The city will not maintain the swale between houses in Bretton Ridge. The closest they will come to any kind of maintenance is to assist homeowners in finding backyard drains. The rest is up to you and the neighbors in your area to maintain. This is tricky, as so many of the natural swale areas have been built up, covered over, or fenced in around Bretton Ridge. When the development was built, between each back yard was a 3 foot ‘easement’ where utility lines like tv or internet were run. In many places these boxes still exist and are serviceable by internet companies. 
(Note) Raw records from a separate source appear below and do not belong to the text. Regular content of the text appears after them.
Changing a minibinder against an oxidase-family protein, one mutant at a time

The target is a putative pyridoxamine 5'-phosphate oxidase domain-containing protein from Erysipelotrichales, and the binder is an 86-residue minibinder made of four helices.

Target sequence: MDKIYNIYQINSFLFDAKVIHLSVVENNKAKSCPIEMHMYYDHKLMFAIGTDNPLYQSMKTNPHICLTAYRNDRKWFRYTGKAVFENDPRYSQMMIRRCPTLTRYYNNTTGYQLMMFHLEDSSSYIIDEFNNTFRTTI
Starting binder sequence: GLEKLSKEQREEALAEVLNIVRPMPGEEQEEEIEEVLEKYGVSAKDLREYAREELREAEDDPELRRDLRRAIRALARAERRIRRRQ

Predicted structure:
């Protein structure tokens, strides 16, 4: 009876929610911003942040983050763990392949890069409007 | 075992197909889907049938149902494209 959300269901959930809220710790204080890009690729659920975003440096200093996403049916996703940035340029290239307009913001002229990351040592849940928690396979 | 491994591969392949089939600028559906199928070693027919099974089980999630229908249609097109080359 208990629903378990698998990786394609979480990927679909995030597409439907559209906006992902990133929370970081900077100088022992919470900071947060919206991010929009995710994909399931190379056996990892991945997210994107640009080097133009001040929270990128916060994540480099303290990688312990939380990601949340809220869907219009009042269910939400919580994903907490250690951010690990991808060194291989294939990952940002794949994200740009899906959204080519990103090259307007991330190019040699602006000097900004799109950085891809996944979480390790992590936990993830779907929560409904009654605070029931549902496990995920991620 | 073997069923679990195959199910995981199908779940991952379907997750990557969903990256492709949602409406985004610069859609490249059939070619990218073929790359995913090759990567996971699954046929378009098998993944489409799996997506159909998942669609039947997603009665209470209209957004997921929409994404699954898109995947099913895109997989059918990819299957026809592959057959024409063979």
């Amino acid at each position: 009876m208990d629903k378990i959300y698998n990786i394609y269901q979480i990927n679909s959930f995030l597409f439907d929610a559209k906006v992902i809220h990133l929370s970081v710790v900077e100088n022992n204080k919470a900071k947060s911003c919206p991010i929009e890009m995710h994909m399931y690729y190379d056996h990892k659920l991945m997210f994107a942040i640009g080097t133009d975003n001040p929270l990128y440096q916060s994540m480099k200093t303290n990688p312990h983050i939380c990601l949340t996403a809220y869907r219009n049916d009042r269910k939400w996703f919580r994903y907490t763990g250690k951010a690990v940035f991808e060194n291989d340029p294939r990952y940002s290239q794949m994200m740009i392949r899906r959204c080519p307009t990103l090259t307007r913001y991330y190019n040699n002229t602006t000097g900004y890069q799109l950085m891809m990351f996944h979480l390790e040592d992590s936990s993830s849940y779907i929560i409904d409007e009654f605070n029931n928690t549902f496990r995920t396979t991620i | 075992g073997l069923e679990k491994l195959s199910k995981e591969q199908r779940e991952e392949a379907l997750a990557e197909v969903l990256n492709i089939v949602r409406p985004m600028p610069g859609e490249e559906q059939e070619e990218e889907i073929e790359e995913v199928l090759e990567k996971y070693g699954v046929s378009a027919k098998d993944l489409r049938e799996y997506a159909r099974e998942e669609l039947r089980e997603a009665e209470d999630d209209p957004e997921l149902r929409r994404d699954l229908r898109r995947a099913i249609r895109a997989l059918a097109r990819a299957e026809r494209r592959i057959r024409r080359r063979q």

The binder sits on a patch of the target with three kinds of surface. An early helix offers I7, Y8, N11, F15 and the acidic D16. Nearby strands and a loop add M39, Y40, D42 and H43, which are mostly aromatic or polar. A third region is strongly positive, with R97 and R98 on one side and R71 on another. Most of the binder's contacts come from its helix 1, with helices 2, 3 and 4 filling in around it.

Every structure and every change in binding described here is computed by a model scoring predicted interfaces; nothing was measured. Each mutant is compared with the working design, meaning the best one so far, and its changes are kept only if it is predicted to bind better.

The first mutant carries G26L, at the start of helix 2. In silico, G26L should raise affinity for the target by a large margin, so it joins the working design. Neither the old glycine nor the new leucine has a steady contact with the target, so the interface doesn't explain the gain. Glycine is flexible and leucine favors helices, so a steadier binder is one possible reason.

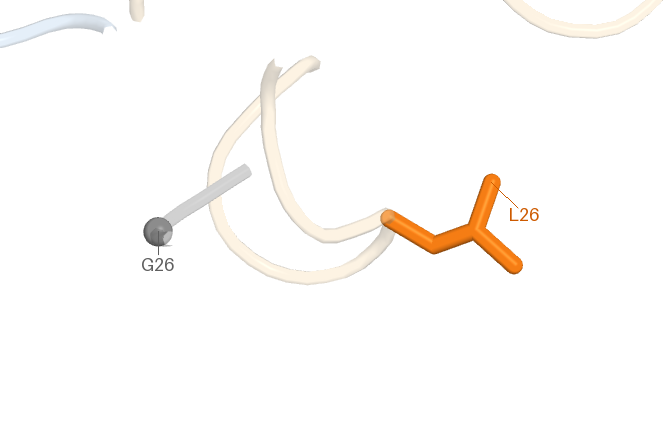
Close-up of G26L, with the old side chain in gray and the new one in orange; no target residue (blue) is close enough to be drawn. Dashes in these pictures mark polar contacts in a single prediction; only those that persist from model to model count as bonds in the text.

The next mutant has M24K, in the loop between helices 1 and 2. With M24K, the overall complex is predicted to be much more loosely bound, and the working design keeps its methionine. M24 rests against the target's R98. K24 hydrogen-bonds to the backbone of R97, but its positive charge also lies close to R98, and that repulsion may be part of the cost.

Ultimately, the swale, sometimes referred to as an easement (though it is not actually an easement), is the responsibility of the homeowners. In the ‘best case’ scenario, you ‘should’ be able to see from one end of the street to the other down the swale between yards. Now, this is rarely the case due to fences, trees, brush, or other obstructions placed directly on or through the property line. Homeowners who experience backyard flooding or drainage issues should try to coordinate with their neighbors to make sure that water is able to flow toward the common drain found on the maps above, and the passage to that drain is free of major obstacles like trees, dramatic grade changes, patios, sheds or similar. Again, this is a really tough problem to solve, especially when it comes to working with neighbors you don’t know or don’t get along with. 

This is a difficult problem to remedy, and may not be possible to ‘fix’ in certain areas of the neighborhood. It can be said, however, that it is definitively a problem that resides with the homeowner and neighbors and not with the city or HOA.